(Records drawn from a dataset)
============================================================

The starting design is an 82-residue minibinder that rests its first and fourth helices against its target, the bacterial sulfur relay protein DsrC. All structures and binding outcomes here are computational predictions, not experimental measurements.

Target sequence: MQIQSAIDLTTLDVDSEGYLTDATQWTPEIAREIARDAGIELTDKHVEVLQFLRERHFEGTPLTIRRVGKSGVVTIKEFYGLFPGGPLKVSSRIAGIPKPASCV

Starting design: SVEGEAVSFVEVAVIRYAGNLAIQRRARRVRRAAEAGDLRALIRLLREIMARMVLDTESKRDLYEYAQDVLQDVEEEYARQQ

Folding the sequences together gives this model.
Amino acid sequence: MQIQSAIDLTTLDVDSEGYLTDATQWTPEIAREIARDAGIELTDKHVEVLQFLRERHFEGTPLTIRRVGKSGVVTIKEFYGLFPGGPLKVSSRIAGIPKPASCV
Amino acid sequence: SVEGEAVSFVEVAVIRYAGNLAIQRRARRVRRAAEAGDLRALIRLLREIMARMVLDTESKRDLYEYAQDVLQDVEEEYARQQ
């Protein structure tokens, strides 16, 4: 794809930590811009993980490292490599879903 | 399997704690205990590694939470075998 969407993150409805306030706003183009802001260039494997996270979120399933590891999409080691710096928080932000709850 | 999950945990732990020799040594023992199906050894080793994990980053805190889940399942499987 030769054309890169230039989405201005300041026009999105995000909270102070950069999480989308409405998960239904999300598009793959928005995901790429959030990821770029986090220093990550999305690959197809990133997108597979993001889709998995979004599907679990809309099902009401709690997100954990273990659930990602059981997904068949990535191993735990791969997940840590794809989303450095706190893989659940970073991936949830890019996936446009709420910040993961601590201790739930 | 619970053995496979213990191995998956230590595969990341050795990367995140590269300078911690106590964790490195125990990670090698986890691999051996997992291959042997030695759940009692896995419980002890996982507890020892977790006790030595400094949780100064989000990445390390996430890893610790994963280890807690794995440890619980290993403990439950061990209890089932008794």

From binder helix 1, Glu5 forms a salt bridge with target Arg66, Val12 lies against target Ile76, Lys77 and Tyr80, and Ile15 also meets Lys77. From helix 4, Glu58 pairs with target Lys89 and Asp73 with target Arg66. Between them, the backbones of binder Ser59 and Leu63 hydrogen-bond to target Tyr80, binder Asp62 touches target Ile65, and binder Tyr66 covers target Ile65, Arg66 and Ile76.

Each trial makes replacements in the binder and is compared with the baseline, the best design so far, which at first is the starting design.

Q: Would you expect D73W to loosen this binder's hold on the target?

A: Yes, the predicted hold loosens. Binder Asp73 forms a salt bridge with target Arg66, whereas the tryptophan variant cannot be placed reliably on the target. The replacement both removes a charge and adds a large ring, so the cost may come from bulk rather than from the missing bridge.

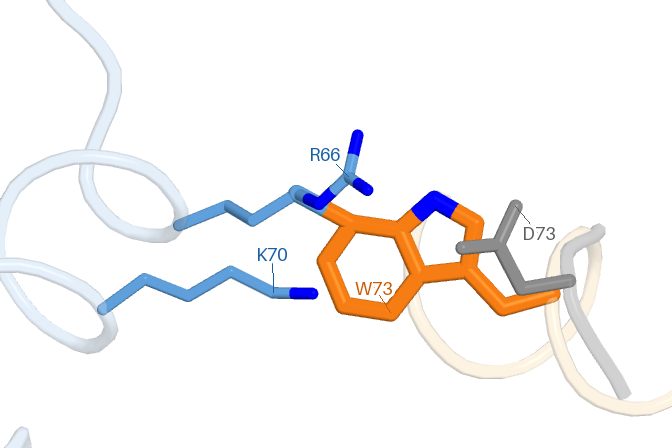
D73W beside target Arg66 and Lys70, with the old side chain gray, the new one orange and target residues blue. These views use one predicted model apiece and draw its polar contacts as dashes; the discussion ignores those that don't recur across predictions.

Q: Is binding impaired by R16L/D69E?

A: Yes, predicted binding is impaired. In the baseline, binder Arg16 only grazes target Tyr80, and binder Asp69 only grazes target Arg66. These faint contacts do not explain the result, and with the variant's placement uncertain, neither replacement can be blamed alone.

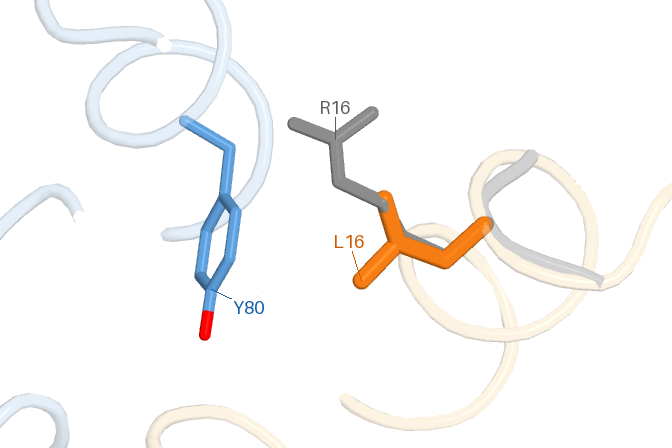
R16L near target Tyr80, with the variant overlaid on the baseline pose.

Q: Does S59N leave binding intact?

============================================================

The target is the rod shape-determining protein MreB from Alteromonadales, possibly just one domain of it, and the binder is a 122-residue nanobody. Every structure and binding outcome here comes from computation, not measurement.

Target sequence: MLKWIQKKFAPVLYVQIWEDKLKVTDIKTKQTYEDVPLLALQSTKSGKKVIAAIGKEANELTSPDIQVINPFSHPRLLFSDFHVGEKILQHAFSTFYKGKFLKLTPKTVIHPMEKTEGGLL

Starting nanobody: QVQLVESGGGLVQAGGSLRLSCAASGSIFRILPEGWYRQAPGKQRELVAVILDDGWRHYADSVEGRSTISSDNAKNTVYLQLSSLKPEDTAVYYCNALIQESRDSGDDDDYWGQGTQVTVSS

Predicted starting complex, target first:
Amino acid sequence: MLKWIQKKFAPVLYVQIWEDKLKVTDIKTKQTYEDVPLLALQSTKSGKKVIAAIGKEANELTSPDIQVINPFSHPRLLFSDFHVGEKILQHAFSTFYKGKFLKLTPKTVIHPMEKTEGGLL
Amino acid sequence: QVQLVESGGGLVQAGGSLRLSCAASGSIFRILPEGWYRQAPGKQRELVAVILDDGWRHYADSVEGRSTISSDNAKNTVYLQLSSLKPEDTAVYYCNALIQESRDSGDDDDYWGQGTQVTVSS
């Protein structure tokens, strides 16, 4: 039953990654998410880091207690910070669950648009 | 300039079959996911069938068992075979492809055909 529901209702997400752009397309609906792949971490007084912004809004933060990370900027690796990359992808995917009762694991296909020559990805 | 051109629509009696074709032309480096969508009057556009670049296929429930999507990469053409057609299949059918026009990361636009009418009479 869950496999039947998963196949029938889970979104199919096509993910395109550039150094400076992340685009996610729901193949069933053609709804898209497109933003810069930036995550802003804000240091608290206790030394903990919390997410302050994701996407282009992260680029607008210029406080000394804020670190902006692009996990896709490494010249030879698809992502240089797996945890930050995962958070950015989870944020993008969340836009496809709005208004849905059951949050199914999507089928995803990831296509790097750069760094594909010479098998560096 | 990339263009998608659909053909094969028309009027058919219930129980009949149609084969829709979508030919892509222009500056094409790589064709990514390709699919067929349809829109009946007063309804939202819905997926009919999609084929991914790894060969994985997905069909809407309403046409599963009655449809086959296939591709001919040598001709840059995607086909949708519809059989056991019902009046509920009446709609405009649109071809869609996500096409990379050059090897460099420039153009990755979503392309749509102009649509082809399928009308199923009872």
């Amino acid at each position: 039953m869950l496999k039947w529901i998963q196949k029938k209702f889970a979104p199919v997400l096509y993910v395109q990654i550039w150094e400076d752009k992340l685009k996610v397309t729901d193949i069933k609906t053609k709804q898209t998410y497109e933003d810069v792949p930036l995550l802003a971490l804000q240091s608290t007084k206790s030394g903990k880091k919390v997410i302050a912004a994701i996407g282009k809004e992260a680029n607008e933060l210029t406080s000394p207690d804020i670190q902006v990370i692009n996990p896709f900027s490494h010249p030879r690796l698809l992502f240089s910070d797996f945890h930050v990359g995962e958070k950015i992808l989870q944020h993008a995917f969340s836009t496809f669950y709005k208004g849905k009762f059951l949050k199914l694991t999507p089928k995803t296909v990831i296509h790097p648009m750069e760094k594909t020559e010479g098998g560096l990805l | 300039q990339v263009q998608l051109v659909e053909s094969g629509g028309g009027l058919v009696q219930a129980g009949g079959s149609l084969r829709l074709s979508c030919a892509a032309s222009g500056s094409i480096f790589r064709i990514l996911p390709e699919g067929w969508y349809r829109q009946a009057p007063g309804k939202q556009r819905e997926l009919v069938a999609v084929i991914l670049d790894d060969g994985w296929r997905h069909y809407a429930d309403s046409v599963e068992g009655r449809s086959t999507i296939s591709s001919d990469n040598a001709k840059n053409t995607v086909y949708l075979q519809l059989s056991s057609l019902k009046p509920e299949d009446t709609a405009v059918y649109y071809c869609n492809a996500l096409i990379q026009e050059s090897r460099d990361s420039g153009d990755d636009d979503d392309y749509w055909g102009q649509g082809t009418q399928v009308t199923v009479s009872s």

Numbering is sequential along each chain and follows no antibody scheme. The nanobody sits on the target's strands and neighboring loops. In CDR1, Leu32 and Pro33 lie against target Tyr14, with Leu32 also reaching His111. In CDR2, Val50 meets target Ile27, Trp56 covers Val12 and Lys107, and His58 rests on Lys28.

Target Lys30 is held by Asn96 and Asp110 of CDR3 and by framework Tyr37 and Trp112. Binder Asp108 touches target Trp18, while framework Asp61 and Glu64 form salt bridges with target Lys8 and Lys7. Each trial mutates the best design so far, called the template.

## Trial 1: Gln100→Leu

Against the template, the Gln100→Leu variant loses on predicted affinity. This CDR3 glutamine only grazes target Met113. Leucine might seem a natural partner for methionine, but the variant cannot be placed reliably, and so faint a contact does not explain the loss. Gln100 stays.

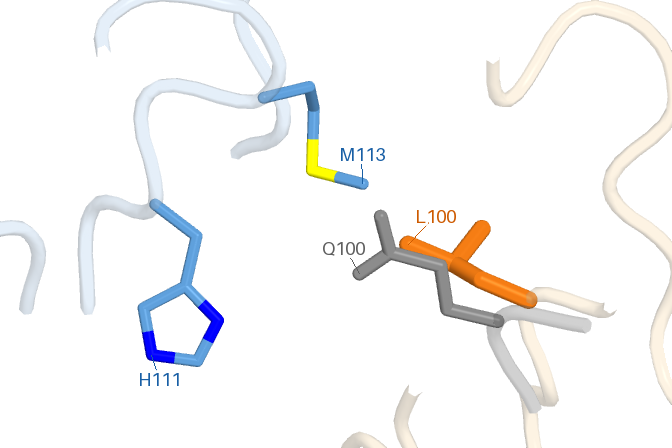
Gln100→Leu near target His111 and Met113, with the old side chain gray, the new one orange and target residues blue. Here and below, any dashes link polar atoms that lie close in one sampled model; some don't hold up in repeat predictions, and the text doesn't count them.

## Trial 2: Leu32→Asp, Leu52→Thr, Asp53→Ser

============================================================

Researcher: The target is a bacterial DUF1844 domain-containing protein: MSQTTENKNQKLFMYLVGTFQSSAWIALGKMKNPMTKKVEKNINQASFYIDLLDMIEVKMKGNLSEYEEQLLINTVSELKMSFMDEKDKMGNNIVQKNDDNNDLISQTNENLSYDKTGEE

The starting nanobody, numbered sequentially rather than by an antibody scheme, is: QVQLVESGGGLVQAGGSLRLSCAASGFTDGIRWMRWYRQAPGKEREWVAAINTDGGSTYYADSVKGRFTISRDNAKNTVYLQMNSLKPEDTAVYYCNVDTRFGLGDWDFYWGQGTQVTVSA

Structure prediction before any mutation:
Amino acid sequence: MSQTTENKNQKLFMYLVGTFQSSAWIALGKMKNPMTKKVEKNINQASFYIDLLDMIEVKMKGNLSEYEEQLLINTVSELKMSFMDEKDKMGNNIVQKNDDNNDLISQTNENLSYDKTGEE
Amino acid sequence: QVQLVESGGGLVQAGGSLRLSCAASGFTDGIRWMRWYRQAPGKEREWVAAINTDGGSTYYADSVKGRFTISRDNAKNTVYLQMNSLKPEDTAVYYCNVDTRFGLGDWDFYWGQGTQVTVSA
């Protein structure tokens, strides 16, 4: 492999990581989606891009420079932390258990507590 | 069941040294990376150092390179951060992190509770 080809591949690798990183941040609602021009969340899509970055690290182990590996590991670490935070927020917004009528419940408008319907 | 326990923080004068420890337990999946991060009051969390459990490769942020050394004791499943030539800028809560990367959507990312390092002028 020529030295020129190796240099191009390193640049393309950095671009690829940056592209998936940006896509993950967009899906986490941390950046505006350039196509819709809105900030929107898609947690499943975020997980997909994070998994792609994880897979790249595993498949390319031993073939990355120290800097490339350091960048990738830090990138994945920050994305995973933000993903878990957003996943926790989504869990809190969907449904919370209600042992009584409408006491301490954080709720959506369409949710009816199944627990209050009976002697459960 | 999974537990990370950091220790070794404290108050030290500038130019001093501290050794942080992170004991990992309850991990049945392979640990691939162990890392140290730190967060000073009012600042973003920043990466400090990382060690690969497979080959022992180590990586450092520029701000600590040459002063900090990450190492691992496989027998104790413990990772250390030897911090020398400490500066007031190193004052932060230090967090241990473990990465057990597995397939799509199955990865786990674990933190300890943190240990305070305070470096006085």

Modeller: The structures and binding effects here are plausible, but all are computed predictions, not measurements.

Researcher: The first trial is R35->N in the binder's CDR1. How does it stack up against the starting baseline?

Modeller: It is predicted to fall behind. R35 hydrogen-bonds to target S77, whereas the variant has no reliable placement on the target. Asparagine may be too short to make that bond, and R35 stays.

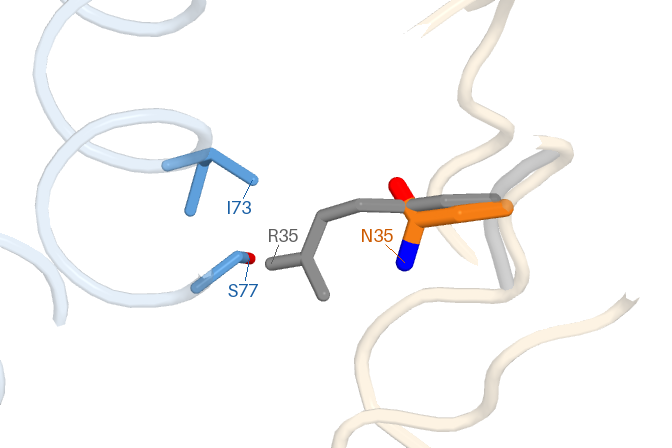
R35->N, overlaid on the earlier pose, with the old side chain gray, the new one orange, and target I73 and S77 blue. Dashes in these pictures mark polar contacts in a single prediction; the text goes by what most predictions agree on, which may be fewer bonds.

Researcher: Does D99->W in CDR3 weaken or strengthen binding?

============================================================

ACTION ITEM: Return every line of the entries above that the string "pose" appears in.

YOUR SOLUTION:
R16L near target Tyr80, with the variant overlaid on the baseline pose.
R35->N, overlaid on the earlier pose, with the old side chain gray, the new one orange, and target I73 and S77 blue. Dashes in these pictures mark polar contacts in a single prediction; the text goes by what most predictions agree on, which may be fewer bonds.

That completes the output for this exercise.